Seasoned Traveller
Smith’s Cakes & Aquilana Pasticceria

This Sicilian Pasticceria has been hidden in plain sight on Smith Street since 1972

Words & Images by Sofia Levin

Melbourne's Smith Street has become gentrified with restaurants, bars and boutiques over the years, with the exception of this Sicilian cake shop that's remained unchanged for nearly 40 years.

If you frequent Collingwood cafes and restaurants on Smith Street, chances are your pace slows as you pass the window at Smith’s Cakes & Aquilana Pasticceria. The wooden-framed glass is embellished with timeless vinyl lettering and paper doilies displaying Italian cake names in Monotype Corsiva. Faces smoothed with youth and creased with life press up against the cold glass for a closer look. On the other side of the Sicilian baked goods and jars of pastel sugared almonds, Rosa Darro is dressed in a long black skirt, matching vest and white shirt.
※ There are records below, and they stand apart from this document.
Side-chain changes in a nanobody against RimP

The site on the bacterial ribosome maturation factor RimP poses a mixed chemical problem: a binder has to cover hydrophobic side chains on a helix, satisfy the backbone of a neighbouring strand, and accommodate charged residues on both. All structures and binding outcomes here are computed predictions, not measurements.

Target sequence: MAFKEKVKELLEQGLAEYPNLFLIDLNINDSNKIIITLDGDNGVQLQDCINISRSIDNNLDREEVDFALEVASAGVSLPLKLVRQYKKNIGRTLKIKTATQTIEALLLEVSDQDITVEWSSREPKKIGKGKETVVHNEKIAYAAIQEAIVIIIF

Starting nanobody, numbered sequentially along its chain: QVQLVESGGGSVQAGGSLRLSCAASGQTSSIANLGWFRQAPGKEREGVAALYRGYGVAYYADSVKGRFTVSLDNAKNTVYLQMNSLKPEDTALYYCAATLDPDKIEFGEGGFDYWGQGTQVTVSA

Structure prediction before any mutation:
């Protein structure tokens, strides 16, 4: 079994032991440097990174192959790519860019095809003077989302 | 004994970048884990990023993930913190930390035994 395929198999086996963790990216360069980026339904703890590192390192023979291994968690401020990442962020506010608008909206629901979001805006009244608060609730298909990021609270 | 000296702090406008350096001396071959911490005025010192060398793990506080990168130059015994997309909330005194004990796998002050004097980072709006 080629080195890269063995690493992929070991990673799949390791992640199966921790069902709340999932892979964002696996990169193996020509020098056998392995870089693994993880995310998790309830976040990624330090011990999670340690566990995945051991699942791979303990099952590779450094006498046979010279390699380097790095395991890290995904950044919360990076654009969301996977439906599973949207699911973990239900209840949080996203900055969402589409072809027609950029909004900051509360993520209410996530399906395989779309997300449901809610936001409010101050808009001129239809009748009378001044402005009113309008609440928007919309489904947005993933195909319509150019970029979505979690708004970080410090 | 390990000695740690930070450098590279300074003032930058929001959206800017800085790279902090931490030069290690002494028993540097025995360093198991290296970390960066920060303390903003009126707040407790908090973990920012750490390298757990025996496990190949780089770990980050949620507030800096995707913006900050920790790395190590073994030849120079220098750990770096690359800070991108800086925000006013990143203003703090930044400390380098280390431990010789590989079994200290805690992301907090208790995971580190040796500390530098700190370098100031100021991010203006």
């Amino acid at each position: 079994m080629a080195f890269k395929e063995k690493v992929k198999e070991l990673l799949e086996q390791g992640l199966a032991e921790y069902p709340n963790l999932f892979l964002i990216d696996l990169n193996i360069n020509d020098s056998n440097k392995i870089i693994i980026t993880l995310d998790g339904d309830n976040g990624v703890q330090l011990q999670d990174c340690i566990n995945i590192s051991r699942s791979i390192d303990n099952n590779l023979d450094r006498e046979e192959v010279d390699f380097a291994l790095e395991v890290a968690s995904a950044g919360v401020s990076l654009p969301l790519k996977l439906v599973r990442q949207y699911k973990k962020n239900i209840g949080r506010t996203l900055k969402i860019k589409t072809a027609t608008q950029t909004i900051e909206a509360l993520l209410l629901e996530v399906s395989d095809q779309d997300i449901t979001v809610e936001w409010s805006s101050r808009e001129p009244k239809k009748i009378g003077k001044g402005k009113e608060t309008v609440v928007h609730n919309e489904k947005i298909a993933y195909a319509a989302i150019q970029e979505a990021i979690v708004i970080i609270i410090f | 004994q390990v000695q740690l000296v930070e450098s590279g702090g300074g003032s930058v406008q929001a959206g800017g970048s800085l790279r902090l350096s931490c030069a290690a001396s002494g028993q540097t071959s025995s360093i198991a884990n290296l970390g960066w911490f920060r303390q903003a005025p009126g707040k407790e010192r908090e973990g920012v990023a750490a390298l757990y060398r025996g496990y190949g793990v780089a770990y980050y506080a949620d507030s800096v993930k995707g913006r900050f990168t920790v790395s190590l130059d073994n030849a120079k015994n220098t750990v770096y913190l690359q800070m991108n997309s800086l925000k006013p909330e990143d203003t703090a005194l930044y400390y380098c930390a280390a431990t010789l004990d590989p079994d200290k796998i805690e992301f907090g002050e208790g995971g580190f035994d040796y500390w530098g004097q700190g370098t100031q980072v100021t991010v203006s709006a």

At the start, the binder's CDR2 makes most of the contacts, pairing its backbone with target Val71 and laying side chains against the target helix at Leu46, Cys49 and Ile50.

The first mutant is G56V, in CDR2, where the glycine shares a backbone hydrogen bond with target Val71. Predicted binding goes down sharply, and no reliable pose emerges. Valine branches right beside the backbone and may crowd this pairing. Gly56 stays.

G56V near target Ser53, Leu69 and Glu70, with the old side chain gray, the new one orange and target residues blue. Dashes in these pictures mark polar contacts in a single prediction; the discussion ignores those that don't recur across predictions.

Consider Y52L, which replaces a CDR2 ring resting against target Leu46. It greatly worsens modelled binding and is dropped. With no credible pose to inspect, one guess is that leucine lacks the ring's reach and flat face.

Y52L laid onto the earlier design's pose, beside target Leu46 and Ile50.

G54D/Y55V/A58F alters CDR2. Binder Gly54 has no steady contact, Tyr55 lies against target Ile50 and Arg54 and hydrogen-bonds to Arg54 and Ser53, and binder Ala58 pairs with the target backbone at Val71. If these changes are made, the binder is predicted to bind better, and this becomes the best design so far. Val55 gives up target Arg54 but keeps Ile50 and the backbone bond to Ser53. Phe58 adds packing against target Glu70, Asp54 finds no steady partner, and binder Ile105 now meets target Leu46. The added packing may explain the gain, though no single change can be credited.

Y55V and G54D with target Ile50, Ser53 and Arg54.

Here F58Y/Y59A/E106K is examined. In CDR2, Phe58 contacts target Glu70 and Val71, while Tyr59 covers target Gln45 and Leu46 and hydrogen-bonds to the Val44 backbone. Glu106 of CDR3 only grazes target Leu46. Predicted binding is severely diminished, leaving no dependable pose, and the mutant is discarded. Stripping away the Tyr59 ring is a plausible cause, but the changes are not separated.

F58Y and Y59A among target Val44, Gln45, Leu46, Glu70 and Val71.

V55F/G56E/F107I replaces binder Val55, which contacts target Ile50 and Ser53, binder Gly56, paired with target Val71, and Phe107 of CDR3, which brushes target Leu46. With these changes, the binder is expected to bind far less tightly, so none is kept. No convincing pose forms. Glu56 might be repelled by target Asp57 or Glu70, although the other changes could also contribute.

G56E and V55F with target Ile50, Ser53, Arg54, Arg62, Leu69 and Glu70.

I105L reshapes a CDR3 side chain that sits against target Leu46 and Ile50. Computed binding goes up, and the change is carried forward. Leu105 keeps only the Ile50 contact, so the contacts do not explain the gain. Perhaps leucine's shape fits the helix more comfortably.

She's worked in the family business alongside her four brothers since she was an eight year old reaching for the coffee machine on a milk crate.

“Our customers change. We get the generational thing happening, you know, the kids become adults and they get married and their kids come and then their kids come. We get to see everyone,” she says. Rosa’s father, a Sicilian pastry chef, opened the pasticceria in 1972 and still makes everything from scratch. Now 72 years young, he moved to Melbourne with Rosa’s mother in the late ‘60s, working for a decade before saving enough to buy the shop. Stepping through the PVC curtains in 2020 is like stepping back in time. A cafeteria-style cafe with dated tables and cabinetry; here it’s what’s on the inside that counts.

Wooden cabinets exhibit traditional marzipan sweets, like mini fruits and vegetables called frutta di martorana and agnelli pasquali, Sicilian Easter lambs. Black and white photographs and Italian posters haphazardly decorate the walls, interspersed with typed price lists cut from A4 sheets of paper. There’s even a glass case housing a sizeable Carretto Siciliano model, an ornate donkey-drawn cart introduced to Sicily by the ancient Greeks. It’s a conversation point for customers, who Rosa says are increasingly curious about traditional sweets, too. “Customers ask a lot of questions. Maybe they’ve seen something on the Internet or a cooking show and they’ll walk by the window and say, ‘oh, I saw that, I’ll try it.’ People are becoming more worldly.”

That front window is kryptonite for sweet tooths. It’s stocked with chewy florentines, brilliantly-named brutti ma buoni "ugly but good" cookies, Cherry Ripe slices, trays of biscotti and amaretti, orange and almond 'nzuddi biscuits, biscotti di mandorla soft with almond meal and egg whites, brittle ribbons of cinnamon-dusted crostoli, ciambelle Italian doughnuts, ricotta and chocolate-filled cassatelle and more. Gelato, made out the back, is available year-round in cones or brioche, while granita stars when the weather warms. “It’s a trend now to make everything in house, but we’ve always made everything,” says Rosa. Her pick is the classic biscotti, dunked in espresso. “I try a bit of everything,” she tells me. “I’m quality control here – someone’s got to do it.”

The pasticceria’s neighbours include a vintage furniture store, fashionable ramen restaurant, organic wholefoods grocer and boutique butcher. Some of the city’s most lauded cafes and restaurants are minutes away on foot. With the shop’s 50th year approaching, I ask Rosa how the business has survived on one of Melbourne’s trendiest streets, unchanged, for so long. “Obviously we can’t please everybody, but we’ve lasted a long time. We keep the prices fair and reasonable,” she says. “These days it’s all about trends, but we’ve kept away from that. We’ve survived because we’ve kept it traditional.”